Все художники-персонажи Кабакова говорят на одном и том же языке. Принципиальное свойство этой стилистики, которое декларирует Кабаков, – анонимность, отсутствие выраженного авторского почерка… Однако внутри этого «изобретенного», подсмотренного, апроприированного живописного языка явно присутствуют следы конкретного автора – его индивидуальный почерк [Бобринская 2013: 242].
Е. Бобринская, подробно проанализировавшая «персонажный метод творчества» в неофициальном искусстве, раскрывает его парадоксальность: присвоение наиболее банальных, анонимных и «пустых» форм и языков советской культуры становится в творчестве художников-концептуалистов способом производства индивидуальной субъектности:
Художники-концептуалисты оказываются вовлечены в создание технологий производства «индивидуального» и одновременно демонстрируют иллюзорность и сомнительность всех результатов таких технологий. … Персонажный метод творчества оказывается для концептуалистов основной стратегией в производстве и одновременно деконструкции субъективности, индивидуальных и коллективных, своих и чужих языков [Бобринская 2013: 22–23].
И это в полной мере относится и к Пригову, который, неустанно апроприируя, тем не менее действительно создал свой оригинальный стиль, узнаваемый, по выражению С. Бунтман, с первой строки.
Сам Пригов не раз объяснял механику «персонажного авторства» с точки зрения литературы, а не изобразительного искусства. Например, о своей «женской поэзии» Пригов говорит: «Я нисколько не притворяюсь ни Ахматовой, ни Цветаевой, ни даже некоей женщиной – Черубиной де Габриак. Это не входит в мою задачу. Есть мои герои, мои персонажи» [Зорин 2010, 437]. А в беседе с Михаилом Эпштейном Пригов описывает процесс дискурсивного перевоплощения как сопоставимый с актерским перевоплощением:
М. Э.: То есть когда, допустим, Вы пишете женские стихи, то Вы не только отчуждаете и деконструируете этот дискурс, но в какой-то мере…
Д. П.: И впадаю в него!
М. Э.: И впадаете в него, вписываете его в себя.

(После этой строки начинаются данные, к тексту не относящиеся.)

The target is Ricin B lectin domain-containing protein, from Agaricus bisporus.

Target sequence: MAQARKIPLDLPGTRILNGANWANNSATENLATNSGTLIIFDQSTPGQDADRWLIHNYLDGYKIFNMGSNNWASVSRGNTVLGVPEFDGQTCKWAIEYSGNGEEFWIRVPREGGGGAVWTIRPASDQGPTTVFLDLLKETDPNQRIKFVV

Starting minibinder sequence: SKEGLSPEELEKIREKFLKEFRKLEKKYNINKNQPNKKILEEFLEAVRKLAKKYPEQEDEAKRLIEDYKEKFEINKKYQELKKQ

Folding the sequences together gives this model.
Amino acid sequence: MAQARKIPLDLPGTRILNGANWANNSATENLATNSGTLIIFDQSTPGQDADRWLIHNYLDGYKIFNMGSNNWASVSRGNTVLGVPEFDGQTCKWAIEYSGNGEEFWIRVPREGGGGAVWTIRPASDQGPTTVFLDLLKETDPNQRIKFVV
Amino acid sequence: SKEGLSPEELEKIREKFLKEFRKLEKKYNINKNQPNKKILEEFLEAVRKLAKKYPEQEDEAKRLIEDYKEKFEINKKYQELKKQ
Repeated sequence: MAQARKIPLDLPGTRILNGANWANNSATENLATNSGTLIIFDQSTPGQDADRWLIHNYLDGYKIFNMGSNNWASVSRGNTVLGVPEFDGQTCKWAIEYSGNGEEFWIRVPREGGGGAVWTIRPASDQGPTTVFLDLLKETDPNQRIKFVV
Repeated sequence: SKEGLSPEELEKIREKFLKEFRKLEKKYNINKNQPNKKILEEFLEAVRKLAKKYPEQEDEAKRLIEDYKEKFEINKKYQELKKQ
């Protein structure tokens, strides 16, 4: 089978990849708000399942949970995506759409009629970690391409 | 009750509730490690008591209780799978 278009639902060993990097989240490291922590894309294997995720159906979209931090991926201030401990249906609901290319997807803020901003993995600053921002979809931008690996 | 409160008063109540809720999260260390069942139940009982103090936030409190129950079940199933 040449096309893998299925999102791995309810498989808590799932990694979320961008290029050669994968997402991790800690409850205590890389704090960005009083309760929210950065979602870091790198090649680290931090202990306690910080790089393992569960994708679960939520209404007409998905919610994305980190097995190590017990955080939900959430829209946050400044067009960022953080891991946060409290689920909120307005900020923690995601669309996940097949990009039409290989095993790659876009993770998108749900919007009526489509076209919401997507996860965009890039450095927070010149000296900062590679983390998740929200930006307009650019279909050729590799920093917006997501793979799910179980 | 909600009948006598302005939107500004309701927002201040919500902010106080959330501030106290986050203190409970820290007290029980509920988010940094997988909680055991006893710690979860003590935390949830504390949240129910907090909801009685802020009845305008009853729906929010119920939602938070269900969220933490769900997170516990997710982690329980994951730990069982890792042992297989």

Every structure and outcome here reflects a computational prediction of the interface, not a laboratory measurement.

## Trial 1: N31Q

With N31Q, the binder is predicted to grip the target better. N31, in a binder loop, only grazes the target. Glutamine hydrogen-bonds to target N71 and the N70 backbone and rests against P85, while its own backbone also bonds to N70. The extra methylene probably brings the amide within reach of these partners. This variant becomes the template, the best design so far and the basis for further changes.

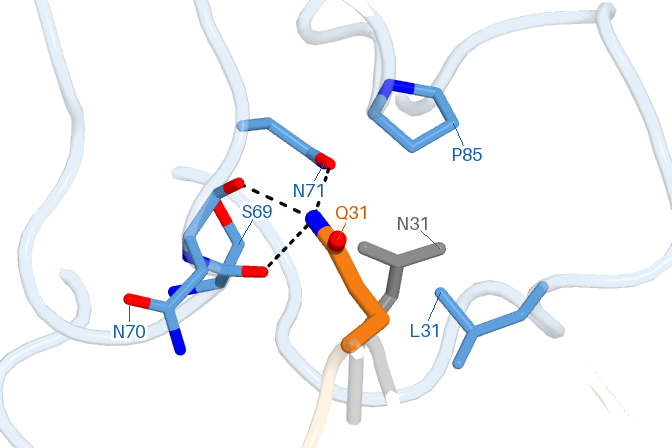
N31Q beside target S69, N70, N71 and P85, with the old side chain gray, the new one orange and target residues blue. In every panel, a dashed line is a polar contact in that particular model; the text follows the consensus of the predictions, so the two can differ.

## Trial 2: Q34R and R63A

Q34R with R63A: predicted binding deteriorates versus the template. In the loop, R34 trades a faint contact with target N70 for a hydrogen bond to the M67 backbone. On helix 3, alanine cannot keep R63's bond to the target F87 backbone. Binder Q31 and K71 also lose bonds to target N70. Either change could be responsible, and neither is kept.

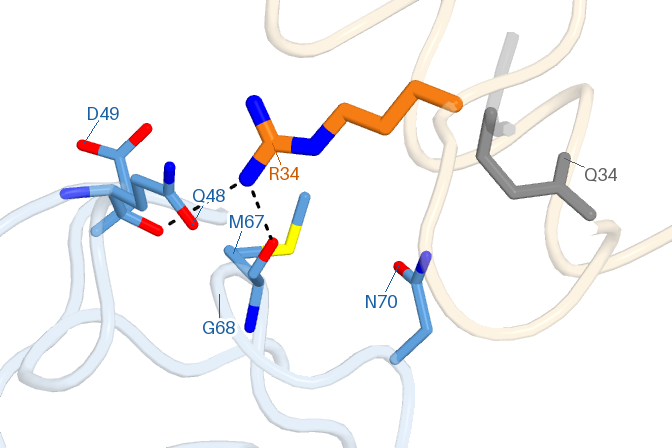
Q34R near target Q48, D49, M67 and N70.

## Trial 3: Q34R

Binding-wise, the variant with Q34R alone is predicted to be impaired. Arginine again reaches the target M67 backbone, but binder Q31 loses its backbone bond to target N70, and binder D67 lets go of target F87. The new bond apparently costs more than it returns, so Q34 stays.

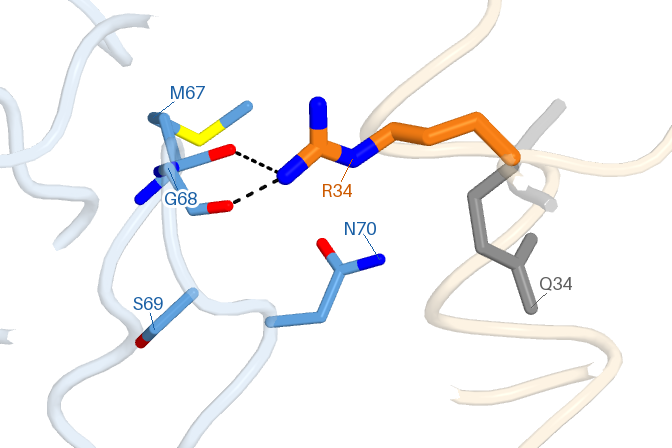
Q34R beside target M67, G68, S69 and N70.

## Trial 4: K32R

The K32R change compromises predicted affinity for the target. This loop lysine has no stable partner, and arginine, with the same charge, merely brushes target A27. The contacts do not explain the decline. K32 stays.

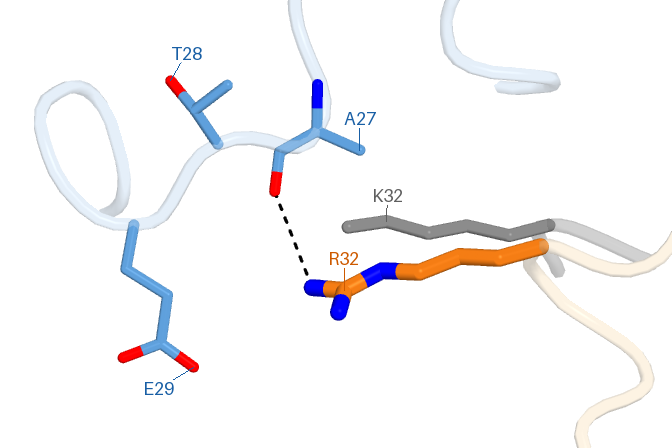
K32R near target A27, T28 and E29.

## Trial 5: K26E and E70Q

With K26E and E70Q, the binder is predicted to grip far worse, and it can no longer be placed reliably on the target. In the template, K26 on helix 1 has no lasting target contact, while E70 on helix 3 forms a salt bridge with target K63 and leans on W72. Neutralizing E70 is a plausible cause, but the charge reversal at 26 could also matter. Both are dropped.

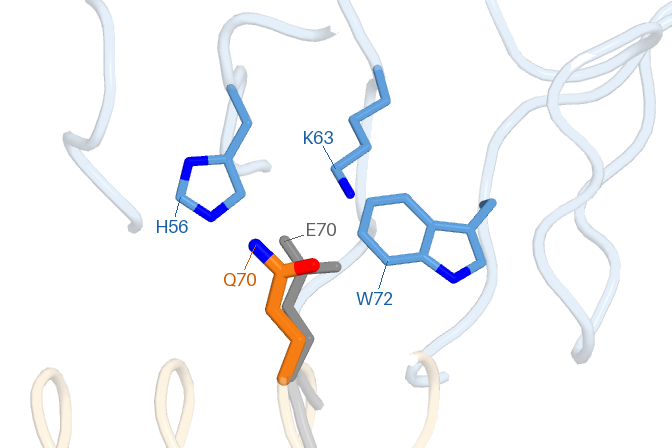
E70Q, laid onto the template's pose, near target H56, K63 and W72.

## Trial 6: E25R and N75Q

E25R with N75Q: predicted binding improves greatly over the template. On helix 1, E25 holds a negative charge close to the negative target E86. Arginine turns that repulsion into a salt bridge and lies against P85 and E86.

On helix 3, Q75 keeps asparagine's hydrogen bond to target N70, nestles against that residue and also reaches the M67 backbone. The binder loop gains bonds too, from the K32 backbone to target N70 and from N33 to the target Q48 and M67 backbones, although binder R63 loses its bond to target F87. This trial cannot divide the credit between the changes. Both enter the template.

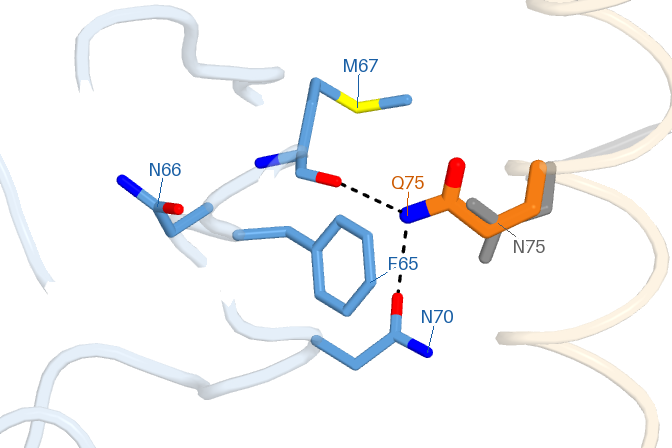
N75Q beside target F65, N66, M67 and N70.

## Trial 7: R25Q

Д. П.: ‹…› Действительно, в какой-то момент я искренне впадаю в этот дискурс. Проблема не в том, чтобы обмануть читателя, чтобы он так себя вел. Проблема в том, что ты должен сам быть невменяемым в этом отношении.

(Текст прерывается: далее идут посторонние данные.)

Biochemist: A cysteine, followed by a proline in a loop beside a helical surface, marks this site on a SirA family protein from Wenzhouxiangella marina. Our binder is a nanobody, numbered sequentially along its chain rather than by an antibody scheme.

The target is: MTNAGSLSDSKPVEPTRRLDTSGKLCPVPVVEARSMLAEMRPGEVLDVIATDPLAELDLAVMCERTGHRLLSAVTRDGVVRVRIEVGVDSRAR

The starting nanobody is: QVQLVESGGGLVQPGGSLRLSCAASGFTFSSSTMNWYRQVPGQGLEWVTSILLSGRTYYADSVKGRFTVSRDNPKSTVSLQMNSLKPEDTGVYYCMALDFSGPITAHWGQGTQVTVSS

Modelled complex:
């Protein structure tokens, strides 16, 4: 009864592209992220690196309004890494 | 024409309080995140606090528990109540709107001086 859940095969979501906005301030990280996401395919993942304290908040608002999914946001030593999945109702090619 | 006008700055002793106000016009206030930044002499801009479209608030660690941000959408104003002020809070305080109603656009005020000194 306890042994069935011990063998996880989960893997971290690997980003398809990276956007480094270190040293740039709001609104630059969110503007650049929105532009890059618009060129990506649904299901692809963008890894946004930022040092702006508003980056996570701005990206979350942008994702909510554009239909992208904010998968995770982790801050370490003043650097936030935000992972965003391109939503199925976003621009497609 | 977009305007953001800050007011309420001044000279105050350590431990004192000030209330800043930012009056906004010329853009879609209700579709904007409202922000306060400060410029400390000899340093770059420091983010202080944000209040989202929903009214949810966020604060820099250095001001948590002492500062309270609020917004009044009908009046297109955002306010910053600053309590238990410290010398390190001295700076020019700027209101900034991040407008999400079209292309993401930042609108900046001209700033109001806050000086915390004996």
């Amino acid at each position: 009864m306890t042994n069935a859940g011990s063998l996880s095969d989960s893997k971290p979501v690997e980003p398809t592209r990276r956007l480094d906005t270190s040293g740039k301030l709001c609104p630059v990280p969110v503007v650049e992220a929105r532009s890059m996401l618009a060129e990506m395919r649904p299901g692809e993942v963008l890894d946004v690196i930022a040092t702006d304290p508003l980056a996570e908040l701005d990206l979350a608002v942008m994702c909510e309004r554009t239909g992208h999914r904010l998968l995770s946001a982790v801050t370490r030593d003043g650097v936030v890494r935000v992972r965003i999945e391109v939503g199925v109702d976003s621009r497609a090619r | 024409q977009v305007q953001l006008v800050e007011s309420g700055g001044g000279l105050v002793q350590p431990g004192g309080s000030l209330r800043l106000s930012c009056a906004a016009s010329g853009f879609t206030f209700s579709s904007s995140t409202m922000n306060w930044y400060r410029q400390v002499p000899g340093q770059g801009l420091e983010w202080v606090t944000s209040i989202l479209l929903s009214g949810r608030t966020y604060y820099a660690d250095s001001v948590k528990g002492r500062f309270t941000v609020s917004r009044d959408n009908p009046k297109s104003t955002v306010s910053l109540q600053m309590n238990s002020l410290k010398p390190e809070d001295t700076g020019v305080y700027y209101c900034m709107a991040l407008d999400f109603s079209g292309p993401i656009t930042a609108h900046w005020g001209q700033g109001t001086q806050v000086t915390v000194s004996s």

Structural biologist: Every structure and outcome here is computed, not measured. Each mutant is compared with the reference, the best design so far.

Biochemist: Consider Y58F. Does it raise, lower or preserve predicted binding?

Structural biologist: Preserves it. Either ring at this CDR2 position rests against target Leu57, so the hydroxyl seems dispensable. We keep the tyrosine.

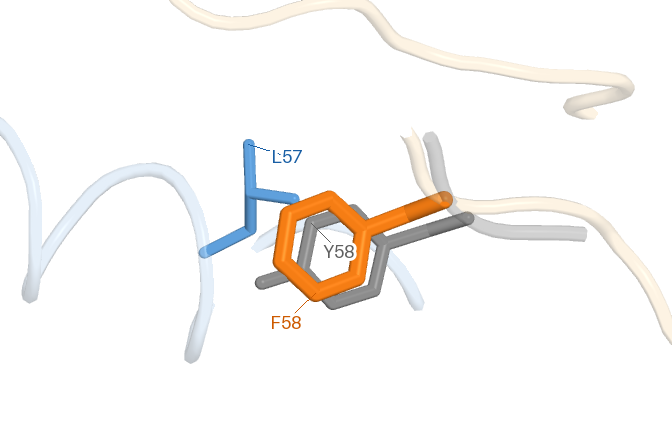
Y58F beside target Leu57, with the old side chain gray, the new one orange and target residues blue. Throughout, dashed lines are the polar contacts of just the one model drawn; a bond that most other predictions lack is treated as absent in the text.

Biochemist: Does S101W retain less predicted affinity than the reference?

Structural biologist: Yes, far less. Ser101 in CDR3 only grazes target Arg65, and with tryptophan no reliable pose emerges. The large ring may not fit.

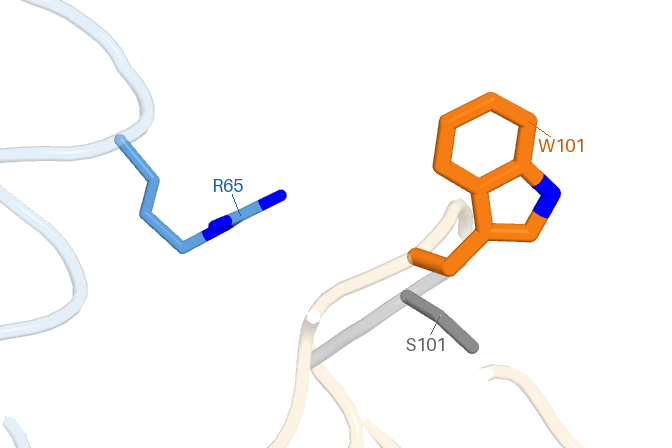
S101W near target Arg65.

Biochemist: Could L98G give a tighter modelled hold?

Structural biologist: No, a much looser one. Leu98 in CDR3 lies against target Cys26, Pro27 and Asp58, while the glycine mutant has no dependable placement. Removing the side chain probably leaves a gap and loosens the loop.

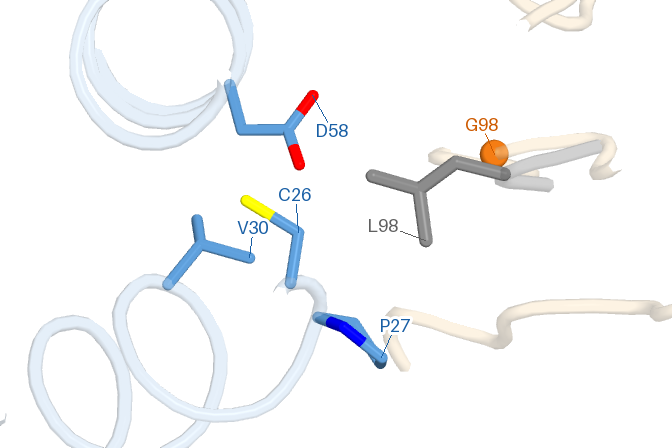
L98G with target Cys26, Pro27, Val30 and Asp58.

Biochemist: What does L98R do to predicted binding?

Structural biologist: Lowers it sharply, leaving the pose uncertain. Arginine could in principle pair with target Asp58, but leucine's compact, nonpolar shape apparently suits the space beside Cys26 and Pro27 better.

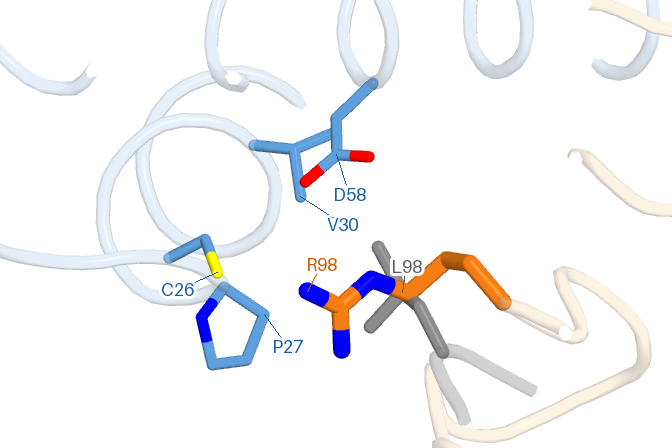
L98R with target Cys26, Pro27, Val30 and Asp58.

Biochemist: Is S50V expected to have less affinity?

М. Э.: То есть это в какой-то мере экзистенциальная задача?
Д. П.: Это психосоматическая задача. Ну, экзистенциальная в переводе на уже личные проблемы какие-то. А вообще-то это как психосоматическая, почти медитативная задача. Это род вообще работы над собой, это род такого тренинга. Но я делаю, скажем, не йоговские упражнения для, так сказать, владения плотью. Я делаю некие сознательные долгие процедуры, выработал собственные, для работы со своим оценочным методологическим аппаратом, языковым и дискурсивным [Эпштейн – Пригов 2010: 69–70].
Более самоиронично этот же механизм описан в стихотворении из цикла «Искренность на договорных началах, или Слезы геральдической души» (1980):
Заражен бациллой модернизма
Что б разрушить – я вокруг гляжу
От христьянства до социализма
Чтоб разрушить, все внутри ношу
А пока ношу – то забываю
Что разрушить собственно хотел
Уж не разделяю наших тел –
Все свое люблю и обожаю [4: 283]
Пригов выступает и как «драматург», и как «актер, и как «режиссер» собственного творчества. Возможно, он первым создал в русской культуре эстетическую систему, целиком и полностью основанную на том, что в девяностые годы в западном теоретическом дискурсе получило название «перформативное письмо» (performative writing[23]). Но перформатизм у Пригова не сводится лишь к театрализации «сцены письма»[24], поскольку для Пригова и само письмо не является ни единственной, ни даже доминирующей сферой деятельности современного художника. Одновременно с моделированием субъектов культуры Пригов преследует и более масштабную цель, которую можно определить как перформанс нового типа художественного поведения. Именно в повороте к «поведенческому» аспекту Пригов видит существо и своего творчества, и вообще деятельности современного художника.